The Bookmonger: Second book published in ‘Puzzle Club series

Published 10:10 pm Wednesday, September 17, 2025

By Barbara Lloyd McMichael

Earlier sunsets and cooler weather – summer isn’t officially over yet, but we’re heading into cozy season.

Lake Oswego author Roz Noonan has just come out with “That Missing Piece Is Killing Me” – the second book in her Alice Pepper Lonely Hearts and Puzzle Club Mystery series.

Alice Pepper lives in the small (fictional) Oregon town of West Hazel.

Divorced at just about the time she was expecting to retire, Alice has gone back to work as a librarian to keep the house she and her husband had co-owned during their marriage. Now it serves as a gathering point for friends and relations – these include Alice’s grown granddaughters Madison and Taylor, her sister Violet, and her recently widowed friend, Ruby.

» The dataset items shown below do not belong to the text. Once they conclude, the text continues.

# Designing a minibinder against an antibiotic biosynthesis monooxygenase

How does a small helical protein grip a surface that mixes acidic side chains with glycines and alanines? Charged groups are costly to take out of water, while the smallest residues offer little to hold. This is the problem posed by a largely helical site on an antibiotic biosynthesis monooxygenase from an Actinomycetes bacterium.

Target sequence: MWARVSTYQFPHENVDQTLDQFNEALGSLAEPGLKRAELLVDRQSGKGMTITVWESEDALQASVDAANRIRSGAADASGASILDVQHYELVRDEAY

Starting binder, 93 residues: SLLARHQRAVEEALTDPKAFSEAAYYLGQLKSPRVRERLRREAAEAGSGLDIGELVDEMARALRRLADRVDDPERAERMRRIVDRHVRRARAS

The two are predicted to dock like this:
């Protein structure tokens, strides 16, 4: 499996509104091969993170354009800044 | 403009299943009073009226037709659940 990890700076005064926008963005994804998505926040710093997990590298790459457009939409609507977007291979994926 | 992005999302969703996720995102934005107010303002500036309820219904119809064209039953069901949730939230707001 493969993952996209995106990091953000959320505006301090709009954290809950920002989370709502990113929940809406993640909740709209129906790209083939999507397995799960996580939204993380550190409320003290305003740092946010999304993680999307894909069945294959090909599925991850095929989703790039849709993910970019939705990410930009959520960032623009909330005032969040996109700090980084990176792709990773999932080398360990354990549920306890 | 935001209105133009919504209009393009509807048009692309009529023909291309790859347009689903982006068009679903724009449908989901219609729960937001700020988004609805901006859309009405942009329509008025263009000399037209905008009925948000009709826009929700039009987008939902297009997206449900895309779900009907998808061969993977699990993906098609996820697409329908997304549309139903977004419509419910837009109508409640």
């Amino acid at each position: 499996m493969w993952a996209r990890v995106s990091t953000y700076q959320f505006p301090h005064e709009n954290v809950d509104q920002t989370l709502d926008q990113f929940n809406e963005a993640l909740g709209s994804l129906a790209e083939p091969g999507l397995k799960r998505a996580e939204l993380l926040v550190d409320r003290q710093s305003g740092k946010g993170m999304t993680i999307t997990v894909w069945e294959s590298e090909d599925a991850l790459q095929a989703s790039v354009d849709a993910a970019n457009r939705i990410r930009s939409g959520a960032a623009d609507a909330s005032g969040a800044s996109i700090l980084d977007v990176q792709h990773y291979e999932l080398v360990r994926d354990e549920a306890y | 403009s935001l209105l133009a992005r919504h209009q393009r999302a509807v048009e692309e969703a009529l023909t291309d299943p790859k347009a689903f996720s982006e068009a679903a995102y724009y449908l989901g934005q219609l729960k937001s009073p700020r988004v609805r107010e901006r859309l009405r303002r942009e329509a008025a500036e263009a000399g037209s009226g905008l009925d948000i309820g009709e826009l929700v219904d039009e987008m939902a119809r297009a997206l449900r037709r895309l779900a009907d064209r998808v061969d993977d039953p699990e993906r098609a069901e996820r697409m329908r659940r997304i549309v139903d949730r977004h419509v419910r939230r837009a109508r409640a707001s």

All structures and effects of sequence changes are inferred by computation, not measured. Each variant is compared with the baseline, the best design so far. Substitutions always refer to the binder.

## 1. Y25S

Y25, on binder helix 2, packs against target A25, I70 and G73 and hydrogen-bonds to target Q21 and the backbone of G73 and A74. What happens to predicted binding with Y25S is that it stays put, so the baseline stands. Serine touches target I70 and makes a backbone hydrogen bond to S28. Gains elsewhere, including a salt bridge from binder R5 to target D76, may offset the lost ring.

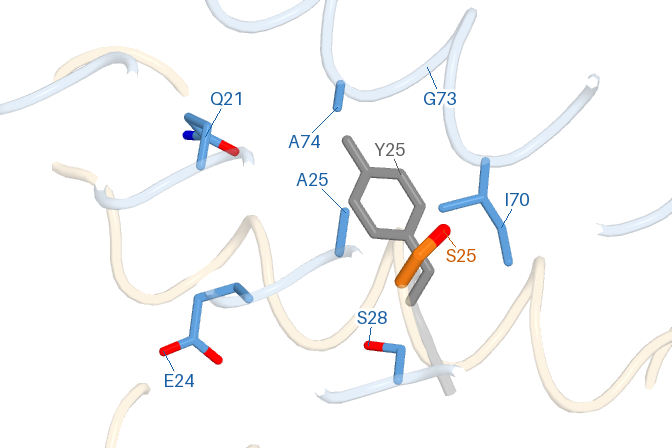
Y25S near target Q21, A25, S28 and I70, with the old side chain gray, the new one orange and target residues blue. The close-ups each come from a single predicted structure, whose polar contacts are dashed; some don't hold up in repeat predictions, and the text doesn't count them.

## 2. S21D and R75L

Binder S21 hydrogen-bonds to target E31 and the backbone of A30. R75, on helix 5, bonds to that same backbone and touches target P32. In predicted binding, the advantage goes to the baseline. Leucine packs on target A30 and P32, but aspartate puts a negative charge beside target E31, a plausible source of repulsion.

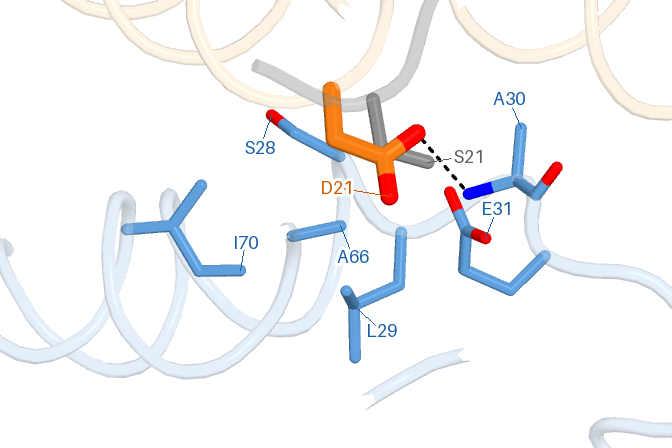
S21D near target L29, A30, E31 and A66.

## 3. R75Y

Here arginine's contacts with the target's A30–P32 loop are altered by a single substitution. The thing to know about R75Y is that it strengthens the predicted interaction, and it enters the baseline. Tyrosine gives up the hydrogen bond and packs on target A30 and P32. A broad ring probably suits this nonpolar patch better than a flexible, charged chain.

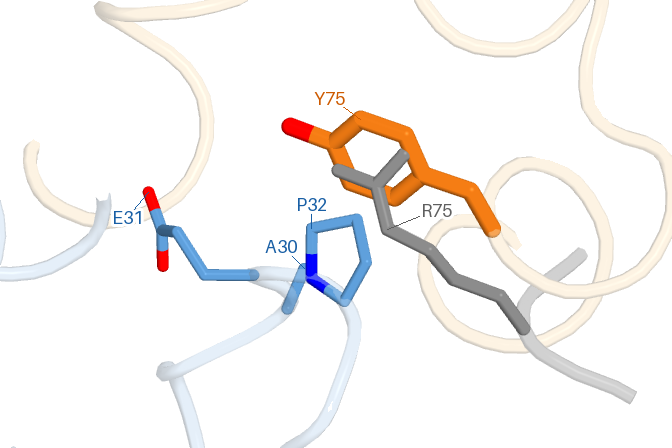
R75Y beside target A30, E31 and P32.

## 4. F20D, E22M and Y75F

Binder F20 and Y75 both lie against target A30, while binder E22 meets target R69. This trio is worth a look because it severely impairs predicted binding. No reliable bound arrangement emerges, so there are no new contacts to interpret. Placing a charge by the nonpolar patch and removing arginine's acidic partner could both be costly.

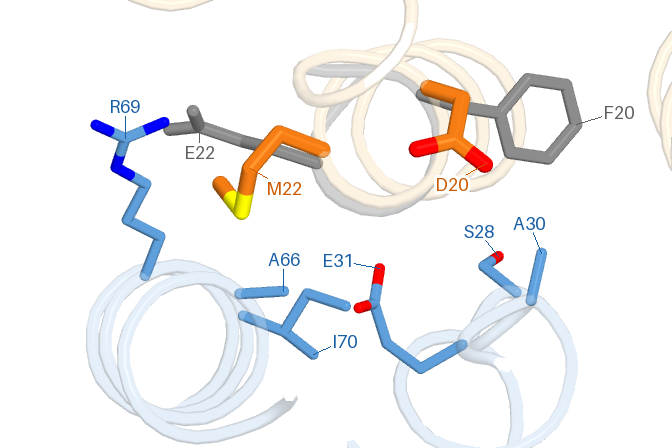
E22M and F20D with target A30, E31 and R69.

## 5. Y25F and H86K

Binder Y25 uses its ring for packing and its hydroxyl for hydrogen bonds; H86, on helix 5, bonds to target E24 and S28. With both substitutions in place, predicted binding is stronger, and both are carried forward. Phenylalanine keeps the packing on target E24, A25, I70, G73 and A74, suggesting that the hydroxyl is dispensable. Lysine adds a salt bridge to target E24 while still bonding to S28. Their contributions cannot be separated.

An assortment of other friends regularly come through to share in meals and work on whatever jigsaw puzzle is currently spread out on the table. Informally known as Alice Pepper’s Lonely Hearts Puzzle Club, this is an intergenerational bunch of active, curious women who like to get in on the action.

And when the popular owner of a local dance and martial arts studio goes missing, the women already have some connections to the case.

Madison is a recent-hire on the local police force, so she is involved in conducting the formal investigation.

On the other hand, Violet personally knew the missing woman, Michelle Chong, because they were members of the same book club. And Alice had recently been invited, as the town librarian, to give a talk to the book club.

So the older Puzzle Club ladies all feel an urgency to provide some assistance to the police investigation, especially after Michelle’s husband, an artist of some note, makes a dramatic public plea to have the kidnappers return his wife.

But the ladies wonder why the husband has jumped to the conclusion that his wife has been kidnapped. They believe that his actions are more motivated by sensationalized self-promotion than by genuine concern for Michelle’s welfare.

When Puzzle Club members delve into the case on their own, they start to question whether Michelle truly is the victim of foul play, or perhaps chose to leave on her own.

In any event, this story contains treacheries galore, including an illicit affair and a grisly murder.

But in typical cozy mystery style, “That Missing Piece Is Killing Me” also is studded with many delectable nuggets: descriptions of gourmet meals, resort lodges, interior design, fashionable clothing, and gallery art – enough, perhaps, to distract from the fact that our heroines are pretty clumsy amateur investigators – trespassing, removing potential evidence from the crime scene and sleuthing in other ways that are obviously out-of-bounds.

Where the author excels, however, is in amplifying the importance of maintaining vitality in one’s “golden years.” Nourishing the important connections of friendship and family, continuing to engage with the broader world, and navigating the hardships that are bound to crop up with courage and empathy – Puzzle Club members model many different ways of successfully putting the pieces together.